Omlor climbs a narrow staircase that leads to one of the many greenhouses. Some of the gardeners shortly glance up from their work. The Botanic Garden employs and trains some 30 gardeners. The 9,000 different plants need many capable green fingers to look after them.

The houseleek as the subject of phylogenetic research

In the greenhouse, Omlor moves forward in time by about 400 million years. He points out a plant that looks like an over-sized pine cone into which someone has stuck a number of palm fronds. "This is an ancestor of flowering plants." Encephalartos villosus is the name on the little white sign. The plant is a member of the cycad family.

Then he goes out to where there are hundreds of different examples of houseleeks lined up in pots. "The Botanic Garden has permanent collections along with special temporary collections like this one." Houseleeks have been collected from throughout Europe over the years and now the goal is to clarify the interrelationships between the individual species. "This is probably the largest collection of houseleeks in the world," points out Omlor. "But what are we going to do with them when the project is completed?" This is a recurring problem. "We can't just keep everything." There is a limit to what you can retain on an area measuring 9 hectares.

The custodian points out plants everywhere, even on the paths, where a small plant called prostrate spurge is growing. "You can't deliberately cultivate something like this. It just grows on its own." It originates from southern latitudes and has made its home here. The gardeners also keep an eye out for plants like this.

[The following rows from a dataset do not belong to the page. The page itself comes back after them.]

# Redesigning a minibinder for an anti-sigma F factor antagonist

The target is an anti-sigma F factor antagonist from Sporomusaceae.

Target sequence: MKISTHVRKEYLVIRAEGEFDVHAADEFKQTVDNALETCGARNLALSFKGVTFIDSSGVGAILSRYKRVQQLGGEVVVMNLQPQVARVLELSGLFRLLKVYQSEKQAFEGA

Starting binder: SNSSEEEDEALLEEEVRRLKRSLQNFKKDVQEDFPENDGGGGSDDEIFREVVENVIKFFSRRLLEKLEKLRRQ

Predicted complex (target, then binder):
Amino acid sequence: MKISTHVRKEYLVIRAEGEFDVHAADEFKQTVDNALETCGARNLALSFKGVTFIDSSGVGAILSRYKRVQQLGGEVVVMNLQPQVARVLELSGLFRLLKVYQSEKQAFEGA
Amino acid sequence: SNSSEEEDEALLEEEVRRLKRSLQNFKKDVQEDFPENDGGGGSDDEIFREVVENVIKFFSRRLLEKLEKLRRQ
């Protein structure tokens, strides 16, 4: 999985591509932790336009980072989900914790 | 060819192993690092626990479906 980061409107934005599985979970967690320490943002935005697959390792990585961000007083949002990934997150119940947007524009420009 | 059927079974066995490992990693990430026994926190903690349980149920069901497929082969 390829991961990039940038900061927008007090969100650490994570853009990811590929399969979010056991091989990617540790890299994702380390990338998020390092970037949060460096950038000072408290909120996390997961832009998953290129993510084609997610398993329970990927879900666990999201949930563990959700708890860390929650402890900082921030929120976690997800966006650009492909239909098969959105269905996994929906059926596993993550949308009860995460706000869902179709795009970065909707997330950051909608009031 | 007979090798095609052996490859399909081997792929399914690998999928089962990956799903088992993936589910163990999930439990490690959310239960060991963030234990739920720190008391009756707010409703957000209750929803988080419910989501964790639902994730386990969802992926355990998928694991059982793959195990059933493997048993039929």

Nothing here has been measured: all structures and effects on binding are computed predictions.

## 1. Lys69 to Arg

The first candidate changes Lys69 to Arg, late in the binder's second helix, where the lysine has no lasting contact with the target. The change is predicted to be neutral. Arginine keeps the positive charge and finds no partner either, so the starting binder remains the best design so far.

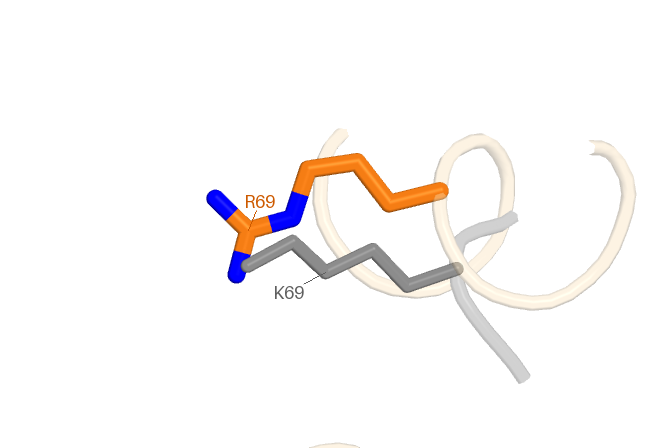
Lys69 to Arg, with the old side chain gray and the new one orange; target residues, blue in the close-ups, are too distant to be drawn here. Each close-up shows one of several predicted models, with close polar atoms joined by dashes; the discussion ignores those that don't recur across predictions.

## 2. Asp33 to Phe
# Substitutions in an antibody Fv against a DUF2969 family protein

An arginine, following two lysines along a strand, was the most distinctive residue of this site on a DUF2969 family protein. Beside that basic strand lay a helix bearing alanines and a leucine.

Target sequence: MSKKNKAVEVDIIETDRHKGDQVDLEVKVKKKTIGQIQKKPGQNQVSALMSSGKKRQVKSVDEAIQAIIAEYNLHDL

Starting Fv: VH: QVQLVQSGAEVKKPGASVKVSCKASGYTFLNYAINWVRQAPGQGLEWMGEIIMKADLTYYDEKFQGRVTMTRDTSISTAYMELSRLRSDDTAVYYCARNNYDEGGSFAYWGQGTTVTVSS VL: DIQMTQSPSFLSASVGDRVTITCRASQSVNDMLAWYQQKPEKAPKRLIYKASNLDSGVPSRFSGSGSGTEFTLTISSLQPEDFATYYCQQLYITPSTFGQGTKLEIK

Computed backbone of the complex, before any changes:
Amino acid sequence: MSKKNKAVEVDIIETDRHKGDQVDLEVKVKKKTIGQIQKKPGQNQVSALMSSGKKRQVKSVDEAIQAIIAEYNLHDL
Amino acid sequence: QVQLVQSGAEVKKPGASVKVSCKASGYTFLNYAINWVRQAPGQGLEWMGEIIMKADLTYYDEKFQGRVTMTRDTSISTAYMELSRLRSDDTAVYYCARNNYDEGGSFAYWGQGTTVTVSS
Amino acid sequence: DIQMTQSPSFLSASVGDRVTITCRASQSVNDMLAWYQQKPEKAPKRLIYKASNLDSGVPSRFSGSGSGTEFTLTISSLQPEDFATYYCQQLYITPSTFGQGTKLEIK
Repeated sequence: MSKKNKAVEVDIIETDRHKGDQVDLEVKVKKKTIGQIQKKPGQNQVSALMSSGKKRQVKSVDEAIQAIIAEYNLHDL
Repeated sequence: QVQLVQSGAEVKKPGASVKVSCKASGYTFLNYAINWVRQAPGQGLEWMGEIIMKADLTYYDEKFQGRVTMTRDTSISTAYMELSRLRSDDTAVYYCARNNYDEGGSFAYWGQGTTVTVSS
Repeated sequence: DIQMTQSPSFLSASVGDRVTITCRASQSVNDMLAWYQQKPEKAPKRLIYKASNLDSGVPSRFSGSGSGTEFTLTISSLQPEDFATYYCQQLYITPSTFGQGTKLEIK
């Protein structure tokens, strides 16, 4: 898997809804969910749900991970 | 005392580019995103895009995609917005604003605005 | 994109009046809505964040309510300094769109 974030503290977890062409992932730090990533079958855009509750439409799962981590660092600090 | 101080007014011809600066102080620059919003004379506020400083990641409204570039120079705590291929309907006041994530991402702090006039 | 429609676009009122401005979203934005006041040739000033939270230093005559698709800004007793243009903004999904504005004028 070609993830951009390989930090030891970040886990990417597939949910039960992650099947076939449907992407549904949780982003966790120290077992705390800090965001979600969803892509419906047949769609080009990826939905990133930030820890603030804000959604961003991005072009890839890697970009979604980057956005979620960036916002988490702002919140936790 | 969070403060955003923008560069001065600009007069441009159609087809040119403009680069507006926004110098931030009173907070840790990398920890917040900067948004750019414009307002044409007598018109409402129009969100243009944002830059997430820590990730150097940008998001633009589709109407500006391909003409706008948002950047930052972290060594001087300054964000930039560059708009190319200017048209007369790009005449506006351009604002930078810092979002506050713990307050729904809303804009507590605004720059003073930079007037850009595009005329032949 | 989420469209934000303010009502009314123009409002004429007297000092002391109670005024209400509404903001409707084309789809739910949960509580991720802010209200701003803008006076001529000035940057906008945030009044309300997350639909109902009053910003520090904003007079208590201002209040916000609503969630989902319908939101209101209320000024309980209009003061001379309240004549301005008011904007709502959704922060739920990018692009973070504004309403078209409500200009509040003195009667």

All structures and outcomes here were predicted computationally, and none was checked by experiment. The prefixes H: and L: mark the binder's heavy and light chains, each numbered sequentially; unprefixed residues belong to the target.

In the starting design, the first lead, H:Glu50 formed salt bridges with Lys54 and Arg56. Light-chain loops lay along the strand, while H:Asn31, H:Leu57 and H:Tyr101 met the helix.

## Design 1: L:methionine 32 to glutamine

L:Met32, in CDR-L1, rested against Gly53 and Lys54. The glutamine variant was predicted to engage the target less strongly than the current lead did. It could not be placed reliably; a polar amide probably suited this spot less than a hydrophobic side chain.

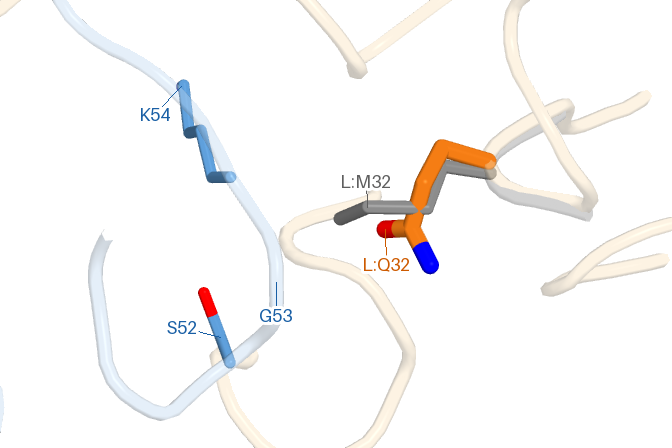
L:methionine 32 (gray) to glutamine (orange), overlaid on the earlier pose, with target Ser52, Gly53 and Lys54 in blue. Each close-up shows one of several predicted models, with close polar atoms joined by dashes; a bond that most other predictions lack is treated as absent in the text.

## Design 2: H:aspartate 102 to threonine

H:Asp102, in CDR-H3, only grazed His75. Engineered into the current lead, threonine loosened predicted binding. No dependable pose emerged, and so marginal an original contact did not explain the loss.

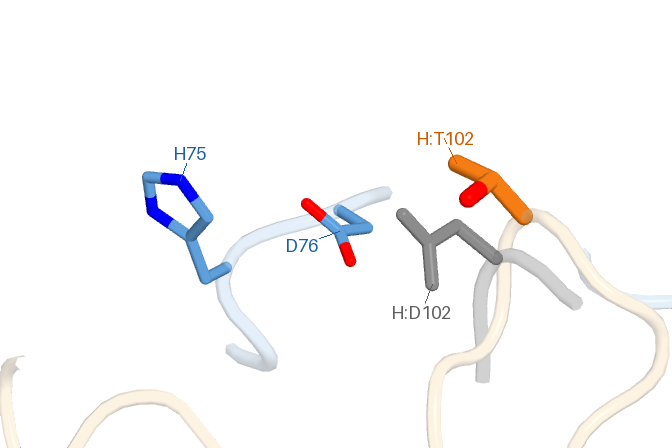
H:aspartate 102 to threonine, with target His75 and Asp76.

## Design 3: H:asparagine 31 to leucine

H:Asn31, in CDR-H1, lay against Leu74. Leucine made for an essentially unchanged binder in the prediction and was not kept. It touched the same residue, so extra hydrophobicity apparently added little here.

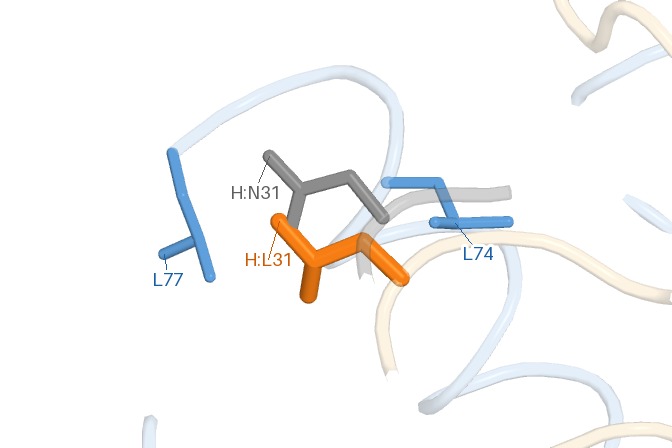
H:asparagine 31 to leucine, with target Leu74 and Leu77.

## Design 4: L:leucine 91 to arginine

The ascendancy of the flowering plants

The scientific heart of the garden is the Systematic Department, a colorful carpet of plant beds. The flowering plants are carefully arranged by class, genus, and family. Grasses are here along with trees and much more. "Of the 300,000 identified plants on our planet, 250,000 are flowering plants," says Omlor. In the center of the arrangement are water lilies floating in a pond. "They are among the very first flowering plants."

The Botanic Garden at Mainz University has long been far more than a facility for research and teaching. It has become a recreational destination. Children and young people go in and out of its Green School while festivities and tours regularly lure visitors to the grounds. This aspect has become ever more important over the past few decades. The current director, Professor Joachim W. Kadereit, first opened many of the greenhouses to amateur gardeners in the early 1990s.

The Botanic Garden also helps conserve rare plant systems. Omlor brings us to one: A remnant of the former Ice Age steppe landscape, the area lying between the Mainz districts of Mombach and Gonsenheim is unique in Europe – well almost. A small-scale replica of it has been created in the Botanic Garden.

"If you want to experience the huge variety of plants in this environment, you just need to come here," says the custodian. "Biological diversity is not just something you find in tropical regions. We have it on our very own doorstep." The rare Onosma arenaria, Bassia laniflora, and Helianthemum nummularium thrive in the sandy soil here.

Plant exchange with partner gardens

At the end of the tour we enter a room filled with drawers. "This is our backup," explains Omlor. Seeds from almost all the plants in the Botanic Garden are stored here in brown envelopes. "We send a catalog of our holdings to about 500 partner gardens every year. They pay us back with their seed indexes, so that we can trade free of charge. We thus have access to about a third of all the plant species in the world."